§ **WHAT YOU WILL DO**
Once the images are set aside, return every entry exactly.

§ **PROVIDED DATA**
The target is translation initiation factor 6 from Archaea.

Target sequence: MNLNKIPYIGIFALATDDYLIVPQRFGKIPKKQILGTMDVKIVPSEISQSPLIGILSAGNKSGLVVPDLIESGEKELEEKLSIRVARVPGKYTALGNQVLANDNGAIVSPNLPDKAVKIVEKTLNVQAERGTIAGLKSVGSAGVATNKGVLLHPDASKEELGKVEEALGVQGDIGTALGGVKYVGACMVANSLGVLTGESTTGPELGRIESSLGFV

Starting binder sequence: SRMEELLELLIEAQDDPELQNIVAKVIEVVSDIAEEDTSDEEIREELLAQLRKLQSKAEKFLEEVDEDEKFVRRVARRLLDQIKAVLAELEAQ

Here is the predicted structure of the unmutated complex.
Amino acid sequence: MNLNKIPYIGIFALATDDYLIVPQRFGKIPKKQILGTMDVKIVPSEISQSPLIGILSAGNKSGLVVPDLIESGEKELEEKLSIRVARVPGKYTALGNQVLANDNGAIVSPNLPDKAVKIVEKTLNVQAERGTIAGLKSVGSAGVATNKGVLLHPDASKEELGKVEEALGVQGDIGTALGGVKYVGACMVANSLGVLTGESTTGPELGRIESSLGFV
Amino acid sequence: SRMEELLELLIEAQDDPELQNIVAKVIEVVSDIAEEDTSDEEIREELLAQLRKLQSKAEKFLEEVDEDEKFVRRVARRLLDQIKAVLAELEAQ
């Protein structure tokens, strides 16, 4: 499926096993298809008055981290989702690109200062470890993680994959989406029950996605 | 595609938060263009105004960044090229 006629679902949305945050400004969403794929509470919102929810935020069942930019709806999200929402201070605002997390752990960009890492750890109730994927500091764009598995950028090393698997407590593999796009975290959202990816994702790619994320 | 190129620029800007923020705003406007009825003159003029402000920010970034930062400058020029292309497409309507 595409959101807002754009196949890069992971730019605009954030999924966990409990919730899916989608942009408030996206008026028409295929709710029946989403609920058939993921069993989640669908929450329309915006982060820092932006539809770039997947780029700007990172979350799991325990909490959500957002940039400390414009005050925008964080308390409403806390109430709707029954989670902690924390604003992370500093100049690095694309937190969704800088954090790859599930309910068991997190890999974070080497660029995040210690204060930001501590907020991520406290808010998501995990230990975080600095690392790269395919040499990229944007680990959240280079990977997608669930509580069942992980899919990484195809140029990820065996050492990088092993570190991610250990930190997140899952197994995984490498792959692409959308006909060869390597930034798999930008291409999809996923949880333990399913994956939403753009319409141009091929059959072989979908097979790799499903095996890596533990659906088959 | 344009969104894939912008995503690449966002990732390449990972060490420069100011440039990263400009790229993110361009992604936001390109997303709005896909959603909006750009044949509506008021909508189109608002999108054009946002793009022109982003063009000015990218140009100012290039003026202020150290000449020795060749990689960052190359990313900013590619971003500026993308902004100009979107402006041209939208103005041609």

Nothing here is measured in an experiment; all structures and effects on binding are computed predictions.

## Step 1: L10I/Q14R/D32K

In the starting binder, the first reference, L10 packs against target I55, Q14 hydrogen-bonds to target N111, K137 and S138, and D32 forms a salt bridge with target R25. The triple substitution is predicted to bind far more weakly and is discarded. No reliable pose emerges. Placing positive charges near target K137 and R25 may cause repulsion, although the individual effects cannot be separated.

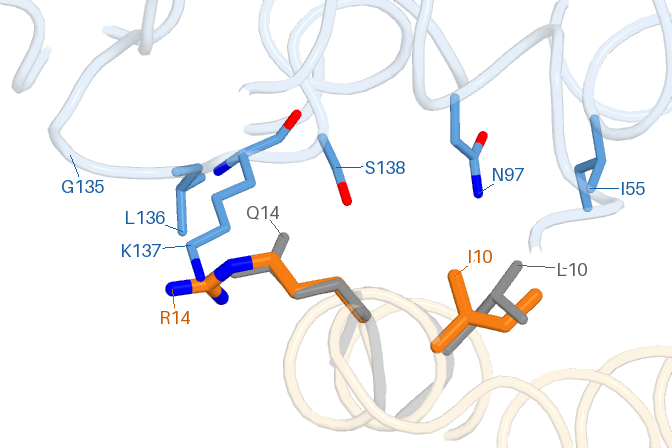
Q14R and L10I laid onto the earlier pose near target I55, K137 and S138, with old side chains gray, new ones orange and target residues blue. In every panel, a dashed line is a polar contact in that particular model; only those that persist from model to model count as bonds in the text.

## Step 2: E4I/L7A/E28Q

§ **YOUR RESPONSE**
The target is translation initiation factor 6 from Archaea.

Target sequence: MNLNKIPYIGIFALATDDYLIVPQRFGKIPKKQILGTMDVKIVPSEISQSPLIGILSAGNKSGLVVPDLIESGEKELEEKLSIRVARVPGKYTALGNQVLANDNGAIVSPNLPDKAVKIVEKTLNVQAERGTIAGLKSVGSAGVATNKGVLLHPDASKEELGKVEEALGVQGDIGTALGGVKYVGACMVANSLGVLTGESTTGPELGRIESSLGFV

Starting binder sequence: SRMEELLELLIEAQDDPELQNIVAKVIEVVSDIAEEDTSDEEIREELLAQLRKLQSKAEKFLEEVDEDEKFVRRVARRLLDQIKAVLAELEAQ

Here is the predicted structure of the unmutated complex.
Amino acid sequence: MNLNKIPYIGIFALATDDYLIVPQRFGKIPKKQILGTMDVKIVPSEISQSPLIGILSAGNKSGLVVPDLIESGEKELEEKLSIRVARVPGKYTALGNQVLANDNGAIVSPNLPDKAVKIVEKTLNVQAERGTIAGLKSVGSAGVATNKGVLLHPDASKEELGKVEEALGVQGDIGTALGGVKYVGACMVANSLGVLTGESTTGPELGRIESSLGFV
Amino acid sequence: SRMEELLELLIEAQDDPELQNIVAKVIEVVSDIAEEDTSDEEIREELLAQLRKLQSKAEKFLEEVDEDEKFVRRVARRLLDQIKAVLAELEAQ
């Protein structure tokens, strides 16, 4: 499926096993298809008055981290989702690109200062470890993680994959989406029950996605 | 595609938060263009105004960044090229 006629679902949305945050400004969403794929509470919102929810935020069942930019709806999200929402201070605002997390752990960009890492750890109730994927500091764009598995950028090393698997407590593999796009975290959202990816994702790619994320 | 190129620029800007923020705003406007009825003159003029402000920010970034930062400058020029292309497409309507 595409959101807002754009196949890069992971730019605009954030999924966990409990919730899916989608942009408030996206008026028409295929709710029946989403609920058939993921069993989640669908929450329309915006982060820092932006539809770039997947780029700007990172979350799991325990909490959500957002940039400390414009005050925008964080308390409403806390109430709707029954989670902690924390604003992370500093100049690095694309937190969704800088954090790859599930309910068991997190890999974070080497660029995040210690204060930001501590907020991520406290808010998501995990230990975080600095690392790269395919040499990229944007680990959240280079990977997608669930509580069942992980899919990484195809140029990820065996050492990088092993570190991610250990930190997140899952197994995984490498792959692409959308006909060869390597930034798999930008291409999809996923949880333990399913994956939403753009319409141009091929059959072989979908097979790799499903095996890596533990659906088959 | 344009969104894939912008995503690449966002990732390449990972060490420069100011440039990263400009790229993110361009992604936001390109997303709005896909959603909006750009044949509506008021909508189109608002999108054009946002793009022109982003063009000015990218140009100012290039003026202020150290000449020795060749990689960052190359990313900013590619971003500026993308902004100009979107402006041209939208103005041609």

Nothing here is measured in an experiment; all structures and effects on binding are computed predictions.

## Step 1: L10I/Q14R/D32K

In the starting binder, the first reference, L10 packs against target I55, Q14 hydrogen-bonds to target N111, K137 and S138, and D32 forms a salt bridge with target R25. The triple substitution is predicted to bind far more weakly and is discarded. No reliable pose emerges. Placing positive charges near target K137 and R25 may cause repulsion, although the individual effects cannot be separated.

Q14R and L10I laid onto the earlier pose near target I55, K137 and S138, with old side chains gray, new ones orange and target residues blue. In every panel, a dashed line is a polar contact in that particular model; only those that persist from model to model count as bonds in the text.

## Step 2: E4I/L7A/E28Q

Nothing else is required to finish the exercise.